Try it: Leave out all images and set down the records exactly as given.

Data provided:

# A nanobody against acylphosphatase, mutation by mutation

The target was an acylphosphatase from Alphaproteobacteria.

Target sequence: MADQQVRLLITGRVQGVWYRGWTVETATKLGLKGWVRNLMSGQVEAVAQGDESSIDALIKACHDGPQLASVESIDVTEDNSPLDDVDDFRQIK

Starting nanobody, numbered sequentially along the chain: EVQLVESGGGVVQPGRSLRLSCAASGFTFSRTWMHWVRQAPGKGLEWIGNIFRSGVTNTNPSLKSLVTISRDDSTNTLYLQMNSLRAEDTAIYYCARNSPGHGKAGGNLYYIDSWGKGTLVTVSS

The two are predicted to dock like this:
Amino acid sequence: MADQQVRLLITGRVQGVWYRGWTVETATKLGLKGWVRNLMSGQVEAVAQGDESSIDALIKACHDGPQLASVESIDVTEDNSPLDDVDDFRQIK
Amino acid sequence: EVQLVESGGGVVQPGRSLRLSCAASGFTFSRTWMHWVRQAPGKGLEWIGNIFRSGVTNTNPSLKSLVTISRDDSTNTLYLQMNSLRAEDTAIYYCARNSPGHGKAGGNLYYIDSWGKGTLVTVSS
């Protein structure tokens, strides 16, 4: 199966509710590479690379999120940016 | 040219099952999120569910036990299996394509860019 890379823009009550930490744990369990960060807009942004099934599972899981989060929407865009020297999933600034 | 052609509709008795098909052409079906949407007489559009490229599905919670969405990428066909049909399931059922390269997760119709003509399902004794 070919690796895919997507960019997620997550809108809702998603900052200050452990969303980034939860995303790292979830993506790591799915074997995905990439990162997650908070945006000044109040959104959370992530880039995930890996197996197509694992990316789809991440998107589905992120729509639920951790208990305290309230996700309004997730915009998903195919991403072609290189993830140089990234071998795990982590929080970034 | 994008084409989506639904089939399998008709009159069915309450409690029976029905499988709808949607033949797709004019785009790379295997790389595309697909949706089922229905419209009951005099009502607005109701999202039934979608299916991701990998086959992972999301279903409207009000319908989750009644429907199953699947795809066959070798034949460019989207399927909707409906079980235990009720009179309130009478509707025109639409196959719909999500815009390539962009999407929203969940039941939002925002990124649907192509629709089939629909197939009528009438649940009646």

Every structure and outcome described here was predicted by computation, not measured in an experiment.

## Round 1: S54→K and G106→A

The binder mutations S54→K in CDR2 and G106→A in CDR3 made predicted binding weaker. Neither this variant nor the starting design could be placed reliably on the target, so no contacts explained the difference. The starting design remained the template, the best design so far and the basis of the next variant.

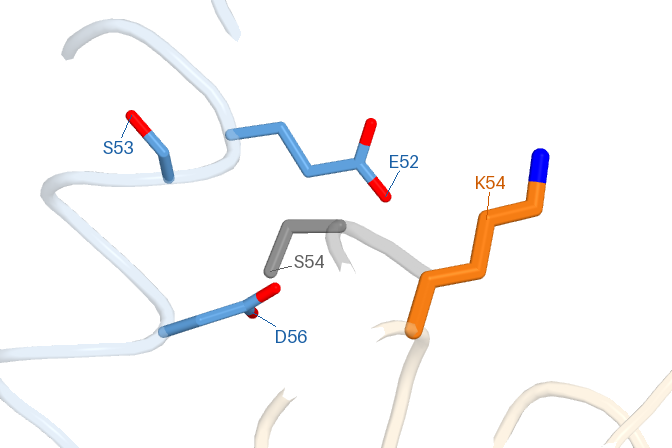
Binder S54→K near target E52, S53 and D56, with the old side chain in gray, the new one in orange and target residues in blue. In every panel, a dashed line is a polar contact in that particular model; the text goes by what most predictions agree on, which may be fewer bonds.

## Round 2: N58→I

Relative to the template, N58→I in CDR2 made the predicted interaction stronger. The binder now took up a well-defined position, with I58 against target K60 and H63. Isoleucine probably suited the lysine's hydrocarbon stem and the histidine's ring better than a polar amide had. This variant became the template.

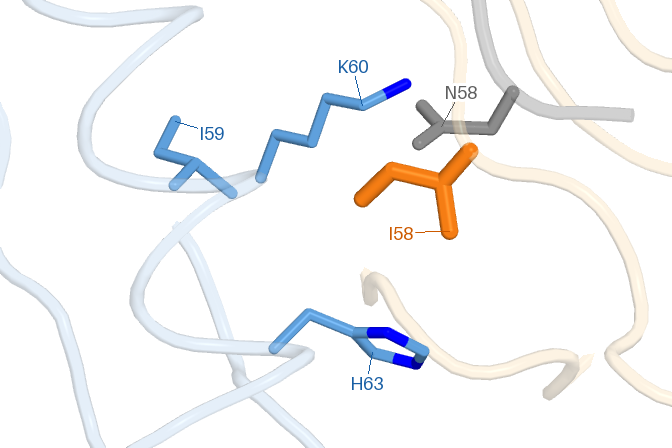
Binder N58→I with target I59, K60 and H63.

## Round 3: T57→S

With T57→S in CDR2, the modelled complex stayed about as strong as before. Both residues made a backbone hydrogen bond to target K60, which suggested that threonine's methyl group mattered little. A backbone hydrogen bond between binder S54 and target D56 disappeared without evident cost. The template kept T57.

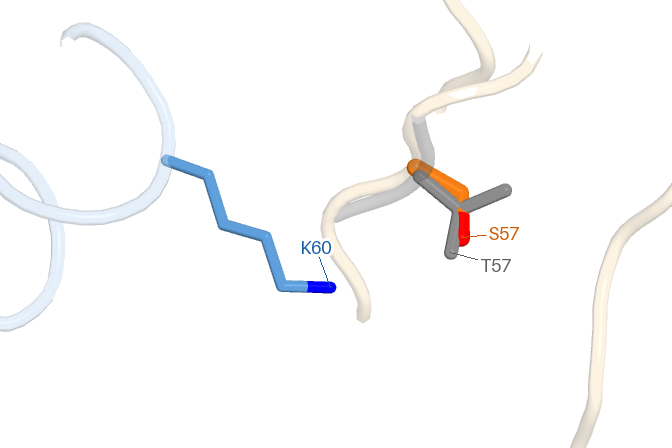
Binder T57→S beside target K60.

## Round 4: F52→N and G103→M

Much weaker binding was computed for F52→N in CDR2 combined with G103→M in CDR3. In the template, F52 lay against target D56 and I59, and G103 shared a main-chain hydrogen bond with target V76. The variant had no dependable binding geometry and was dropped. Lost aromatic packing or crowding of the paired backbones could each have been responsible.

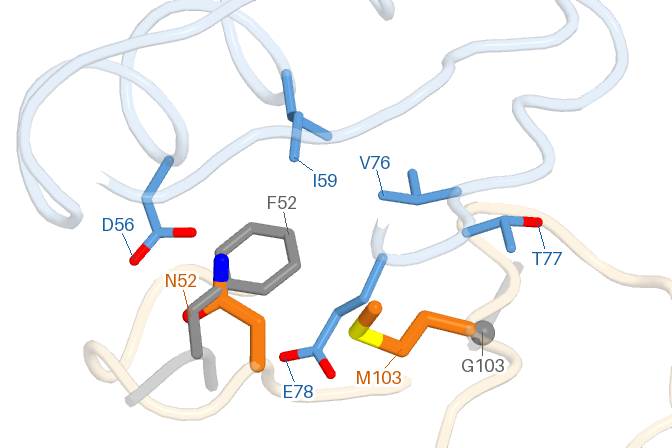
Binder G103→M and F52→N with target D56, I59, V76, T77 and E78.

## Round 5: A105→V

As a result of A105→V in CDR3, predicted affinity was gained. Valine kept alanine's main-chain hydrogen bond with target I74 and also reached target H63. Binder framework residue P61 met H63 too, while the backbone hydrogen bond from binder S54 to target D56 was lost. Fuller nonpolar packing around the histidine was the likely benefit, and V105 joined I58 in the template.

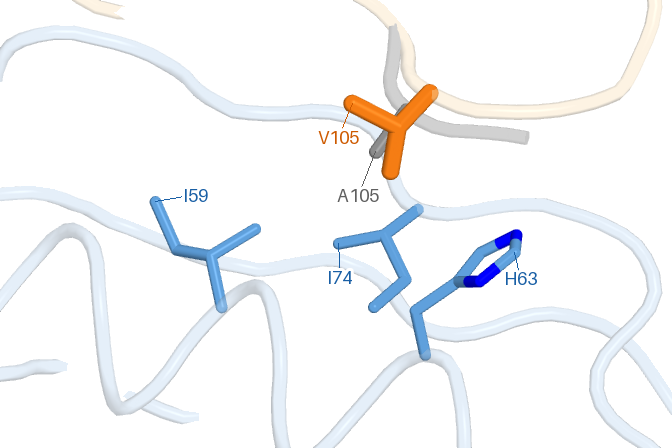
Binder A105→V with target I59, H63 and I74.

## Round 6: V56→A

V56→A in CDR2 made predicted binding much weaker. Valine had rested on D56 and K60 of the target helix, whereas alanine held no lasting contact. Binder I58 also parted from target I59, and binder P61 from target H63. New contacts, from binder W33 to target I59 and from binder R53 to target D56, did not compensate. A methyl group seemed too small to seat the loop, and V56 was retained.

Output:
# A nanobody against acylphosphatase, mutation by mutation

The target was an acylphosphatase from Alphaproteobacteria.

Target sequence: MADQQVRLLITGRVQGVWYRGWTVETATKLGLKGWVRNLMSGQVEAVAQGDESSIDALIKACHDGPQLASVESIDVTEDNSPLDDVDDFRQIK

Starting nanobody, numbered sequentially along the chain: EVQLVESGGGVVQPGRSLRLSCAASGFTFSRTWMHWVRQAPGKGLEWIGNIFRSGVTNTNPSLKSLVTISRDDSTNTLYLQMNSLRAEDTAIYYCARNSPGHGKAGGNLYYIDSWGKGTLVTVSS

The two are predicted to dock like this:
Amino acid sequence: MADQQVRLLITGRVQGVWYRGWTVETATKLGLKGWVRNLMSGQVEAVAQGDESSIDALIKACHDGPQLASVESIDVTEDNSPLDDVDDFRQIK
Amino acid sequence: EVQLVESGGGVVQPGRSLRLSCAASGFTFSRTWMHWVRQAPGKGLEWIGNIFRSGVTNTNPSLKSLVTISRDDSTNTLYLQMNSLRAEDTAIYYCARNSPGHGKAGGNLYYIDSWGKGTLVTVSS
């Protein structure tokens, strides 16, 4: 199966509710590479690379999120940016 | 040219099952999120569910036990299996394509860019 890379823009009550930490744990369990960060807009942004099934599972899981989060929407865009020297999933600034 | 052609509709008795098909052409079906949407007489559009490229599905919670969405990428066909049909399931059922390269997760119709003509399902004794 070919690796895919997507960019997620997550809108809702998603900052200050452990969303980034939860995303790292979830993506790591799915074997995905990439990162997650908070945006000044109040959104959370992530880039995930890996197996197509694992990316789809991440998107589905992120729509639920951790208990305290309230996700309004997730915009998903195919991403072609290189993830140089990234071998795990982590929080970034 | 994008084409989506639904089939399998008709009159069915309450409690029976029905499988709808949607033949797709004019785009790379295997790389595309697909949706089922229905419209009951005099009502607005109701999202039934979608299916991701990998086959992972999301279903409207009000319908989750009644429907199953699947795809066959070798034949460019989207399927909707409906079980235990009720009179309130009478509707025109639409196959719909999500815009390539962009999407929203969940039941939002925002990124649907192509629709089939629909197939009528009438649940009646």

Every structure and outcome described here was predicted by computation, not measured in an experiment.

## Round 1: S54→K and G106→A

The binder mutations S54→K in CDR2 and G106→A in CDR3 made predicted binding weaker. Neither this variant nor the starting design could be placed reliably on the target, so no contacts explained the difference. The starting design remained the template, the best design so far and the basis of the next variant.

Binder S54→K near target E52, S53 and D56, with the old side chain in gray, the new one in orange and target residues in blue. In every panel, a dashed line is a polar contact in that particular model; the text goes by what most predictions agree on, which may be fewer bonds.

## Round 2: N58→I

Relative to the template, N58→I in CDR2 made the predicted interaction stronger. The binder now took up a well-defined position, with I58 against target K60 and H63. Isoleucine probably suited the lysine's hydrocarbon stem and the histidine's ring better than a polar amide had. This variant became the template.

Binder N58→I with target I59, K60 and H63.

## Round 3: T57→S

With T57→S in CDR2, the modelled complex stayed about as strong as before. Both residues made a backbone hydrogen bond to target K60, which suggested that threonine's methyl group mattered little. A backbone hydrogen bond between binder S54 and target D56 disappeared without evident cost. The template kept T57.

Binder T57→S beside target K60.

## Round 4: F52→N and G103→M

Much weaker binding was computed for F52→N in CDR2 combined with G103→M in CDR3. In the template, F52 lay against target D56 and I59, and G103 shared a main-chain hydrogen bond with target V76. The variant had no dependable binding geometry and was dropped. Lost aromatic packing or crowding of the paired backbones could each have been responsible.

Binder G103→M and F52→N with target D56, I59, V76, T77 and E78.

## Round 5: A105→V

As a result of A105→V in CDR3, predicted affinity was gained. Valine kept alanine's main-chain hydrogen bond with target I74 and also reached target H63. Binder framework residue P61 met H63 too, while the backbone hydrogen bond from binder S54 to target D56 was lost. Fuller nonpolar packing around the histidine was the likely benefit, and V105 joined I58 in the template.

Binder A105→V with target I59, H63 and I74.

## Round 6: V56→A

V56→A in CDR2 made predicted binding much weaker. Valine had rested on D56 and K60 of the target helix, whereas alanine held no lasting contact. Binder I58 also parted from target I59, and binder P61 from target H63. New contacts, from binder W33 to target I59 and from binder R53 to target D56, did not compensate. A methyl group seemed too small to seat the loop, and V56 was retained.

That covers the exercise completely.